我是病人,我是这个家的顶梁柱,现在我倒下了,所有人都应该围着我转。
李雪琴来给我办住院手续,我靠在床头,像指挥下属一样对她发号施令。
“去,给我熬点汤来,就要十年前我做手术那次喝的那种,加了冬虫夏草和海参的,特别补。”
我闭着眼睛,回味着当年的滋味,那是我应得的待遇。
李雪琴站在病床边,身影被夕阳拉得很长,她没有动,声音平淡得听不出一丝情绪。
“家里没钱。”
我猛地睁开眼,不敢相信自己的耳朵:“你说什么?没钱?我每个月一万二的退休金,你说没钱?”
我的声音因为错愕而拔高,引得隔壁床的病人投来好奇的目光。
她从随身的布包里,拿出一个巴掌大的小本子,翻开,递到我面前。
“你的钱,上个月给张伟转了12000买手机。”
“给孙子报的那个一对一早教班,预交了一年学费,花了8000。”
“你自己买的那些号称能延年益寿的保健品,这个月花了5000。”
“你的退休金卡,已经没了。”
她指着本子上一笔笔清晰的记录,语气像是在宣读一份与她无关的财务报告。
“我这个月的退休金,加上之前的积蓄,交完你这次的住院押金,也用完了。”
我看着那本子上用红笔标注出来的支出,语塞了。
那些确实都是我花的钱,可……可怎么能花得这么快?
短暂的心虚过后,一股无名火直冲脑门。
我没钱,她不应该想办法吗?夫妻本是一体,我的钱不就是她的钱,她的钱不就应该是我的钱吗?
恼羞成怒之下,我开始翻旧账,试图重新夺回道德制高点。
我的视线变得凶狠,死死盯着她:“钱钱钱!你就知道钱!我问你,十年前,我做心脏搭桥手术,你在哪?”

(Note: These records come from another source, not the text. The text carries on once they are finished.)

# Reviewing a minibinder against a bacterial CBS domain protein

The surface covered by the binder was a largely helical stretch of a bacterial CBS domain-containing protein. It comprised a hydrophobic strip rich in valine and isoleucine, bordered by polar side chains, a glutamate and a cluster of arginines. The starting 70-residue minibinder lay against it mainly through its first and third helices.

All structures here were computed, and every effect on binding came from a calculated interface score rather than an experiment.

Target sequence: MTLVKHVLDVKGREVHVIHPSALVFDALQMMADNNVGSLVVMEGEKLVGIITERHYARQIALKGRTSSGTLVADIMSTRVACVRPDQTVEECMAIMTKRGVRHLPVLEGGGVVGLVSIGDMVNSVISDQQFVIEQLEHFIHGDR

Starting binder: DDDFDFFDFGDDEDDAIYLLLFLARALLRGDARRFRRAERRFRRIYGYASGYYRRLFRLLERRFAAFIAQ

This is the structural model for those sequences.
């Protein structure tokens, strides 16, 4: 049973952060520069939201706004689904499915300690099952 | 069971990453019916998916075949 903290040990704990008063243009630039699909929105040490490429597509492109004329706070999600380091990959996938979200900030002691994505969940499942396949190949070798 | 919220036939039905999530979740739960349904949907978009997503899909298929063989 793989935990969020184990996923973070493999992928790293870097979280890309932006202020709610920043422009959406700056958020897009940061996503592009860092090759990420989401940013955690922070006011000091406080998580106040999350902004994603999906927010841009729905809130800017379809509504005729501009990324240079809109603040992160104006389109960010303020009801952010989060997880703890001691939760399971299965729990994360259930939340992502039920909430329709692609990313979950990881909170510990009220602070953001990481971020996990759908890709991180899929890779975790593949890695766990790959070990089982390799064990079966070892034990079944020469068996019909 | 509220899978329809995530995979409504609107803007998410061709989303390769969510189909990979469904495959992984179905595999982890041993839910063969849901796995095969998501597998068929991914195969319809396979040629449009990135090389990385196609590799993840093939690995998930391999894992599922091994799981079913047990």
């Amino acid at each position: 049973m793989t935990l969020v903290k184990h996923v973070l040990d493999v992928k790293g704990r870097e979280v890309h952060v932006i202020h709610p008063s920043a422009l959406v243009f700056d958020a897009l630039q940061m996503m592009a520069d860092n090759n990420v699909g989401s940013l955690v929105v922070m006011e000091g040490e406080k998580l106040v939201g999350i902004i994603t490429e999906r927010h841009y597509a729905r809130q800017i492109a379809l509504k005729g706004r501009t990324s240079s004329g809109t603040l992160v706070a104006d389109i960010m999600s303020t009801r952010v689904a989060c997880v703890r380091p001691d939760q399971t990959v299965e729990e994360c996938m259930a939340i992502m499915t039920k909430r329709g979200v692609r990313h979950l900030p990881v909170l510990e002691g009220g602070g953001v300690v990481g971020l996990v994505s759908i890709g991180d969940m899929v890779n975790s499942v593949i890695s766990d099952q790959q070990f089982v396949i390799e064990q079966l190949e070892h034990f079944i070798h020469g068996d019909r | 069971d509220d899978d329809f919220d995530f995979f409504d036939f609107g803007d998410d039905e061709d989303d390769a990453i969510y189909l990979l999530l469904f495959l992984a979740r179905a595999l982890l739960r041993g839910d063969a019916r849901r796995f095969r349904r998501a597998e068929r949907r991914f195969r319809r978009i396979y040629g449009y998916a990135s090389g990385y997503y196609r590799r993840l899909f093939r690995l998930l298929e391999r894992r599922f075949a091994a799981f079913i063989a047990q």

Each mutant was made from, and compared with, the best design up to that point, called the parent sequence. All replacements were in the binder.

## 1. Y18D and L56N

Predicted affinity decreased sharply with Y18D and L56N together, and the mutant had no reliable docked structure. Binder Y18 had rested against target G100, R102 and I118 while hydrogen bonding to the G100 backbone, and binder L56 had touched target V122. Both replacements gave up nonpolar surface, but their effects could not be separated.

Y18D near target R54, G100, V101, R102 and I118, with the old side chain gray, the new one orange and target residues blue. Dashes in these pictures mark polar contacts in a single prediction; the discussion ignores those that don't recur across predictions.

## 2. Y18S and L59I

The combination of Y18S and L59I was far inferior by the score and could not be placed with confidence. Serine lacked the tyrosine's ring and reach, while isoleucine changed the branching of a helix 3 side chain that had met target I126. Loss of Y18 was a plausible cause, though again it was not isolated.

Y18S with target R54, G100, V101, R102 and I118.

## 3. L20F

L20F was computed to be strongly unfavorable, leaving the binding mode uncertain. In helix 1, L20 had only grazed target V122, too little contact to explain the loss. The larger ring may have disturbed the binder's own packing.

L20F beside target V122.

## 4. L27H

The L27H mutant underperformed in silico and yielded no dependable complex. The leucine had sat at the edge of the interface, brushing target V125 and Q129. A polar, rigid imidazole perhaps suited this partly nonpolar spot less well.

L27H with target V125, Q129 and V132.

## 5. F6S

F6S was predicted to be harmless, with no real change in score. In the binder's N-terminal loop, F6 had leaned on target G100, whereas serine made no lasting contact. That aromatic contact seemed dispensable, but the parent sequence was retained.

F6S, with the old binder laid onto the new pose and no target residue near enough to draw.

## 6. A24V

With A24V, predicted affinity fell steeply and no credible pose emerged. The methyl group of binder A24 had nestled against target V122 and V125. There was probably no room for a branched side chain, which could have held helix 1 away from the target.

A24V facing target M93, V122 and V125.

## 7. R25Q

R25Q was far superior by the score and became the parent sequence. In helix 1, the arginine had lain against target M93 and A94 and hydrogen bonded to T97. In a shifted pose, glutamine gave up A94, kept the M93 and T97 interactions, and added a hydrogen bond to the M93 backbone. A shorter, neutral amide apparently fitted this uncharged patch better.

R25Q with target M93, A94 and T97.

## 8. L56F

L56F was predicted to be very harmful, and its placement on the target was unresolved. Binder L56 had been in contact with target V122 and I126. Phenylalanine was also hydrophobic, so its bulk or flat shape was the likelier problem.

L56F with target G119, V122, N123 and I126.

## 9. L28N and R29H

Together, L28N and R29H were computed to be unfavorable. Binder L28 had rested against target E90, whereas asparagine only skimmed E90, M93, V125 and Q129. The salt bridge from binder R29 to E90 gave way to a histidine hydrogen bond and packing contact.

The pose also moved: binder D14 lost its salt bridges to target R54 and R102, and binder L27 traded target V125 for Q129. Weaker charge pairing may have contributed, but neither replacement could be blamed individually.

这个旧账,是我心里的一根刺,也是我拿捏她最有力的武器。
“别人家老婆,丈夫做这么大的手术,哪个不是端茶倒水、床前床后地伺候着?你倒好,人直接消失了一个星期!医院里只有我花钱请的护工!”
我越说越激动,当年的委屈和愤怒再次涌上心头。
“我那时候刚做完手术,身体多虚弱,不能动不能下床,跟女人坐月子有什么区别?我那就是在‘坐月子’!可你呢?连个人影都看不到!我要你这个老婆有何用!”
我咆哮着,感觉全身的血液都在往头上涌。
为了增加我愤怒的说服力,我一把挥掉床头柜上的水杯。
“哐当!”
水杯摔在地上,四分五裂,水渍蔓延开来,像我此刻破碎的尊严。
我期待着看到她愧疚、慌乱、甚至痛哭流涕地向我道歉。
可她没有。
李雪琴看着歇斯底里的我,看着地上的玻璃碎片,眼神里没有一丝一毫的愧疚。
那是一种我从未见过的眼神,冰冷,空洞,甚至带着一种……看透一切的怜悯。
就像一个神,在俯视着一只在泥潭里徒劳挣扎的蝼蚁。
她什么都没说,一言不发地转过身,走出了病房。
她的背影决绝得没有一丝留恋,将我所有的愤怒和咆哮,都关在了这间冰冷的病房里。
那一刻,我心底那股不祥的预感,变成了一只巨大的、冰冷的手,紧紧攫住了我的心脏。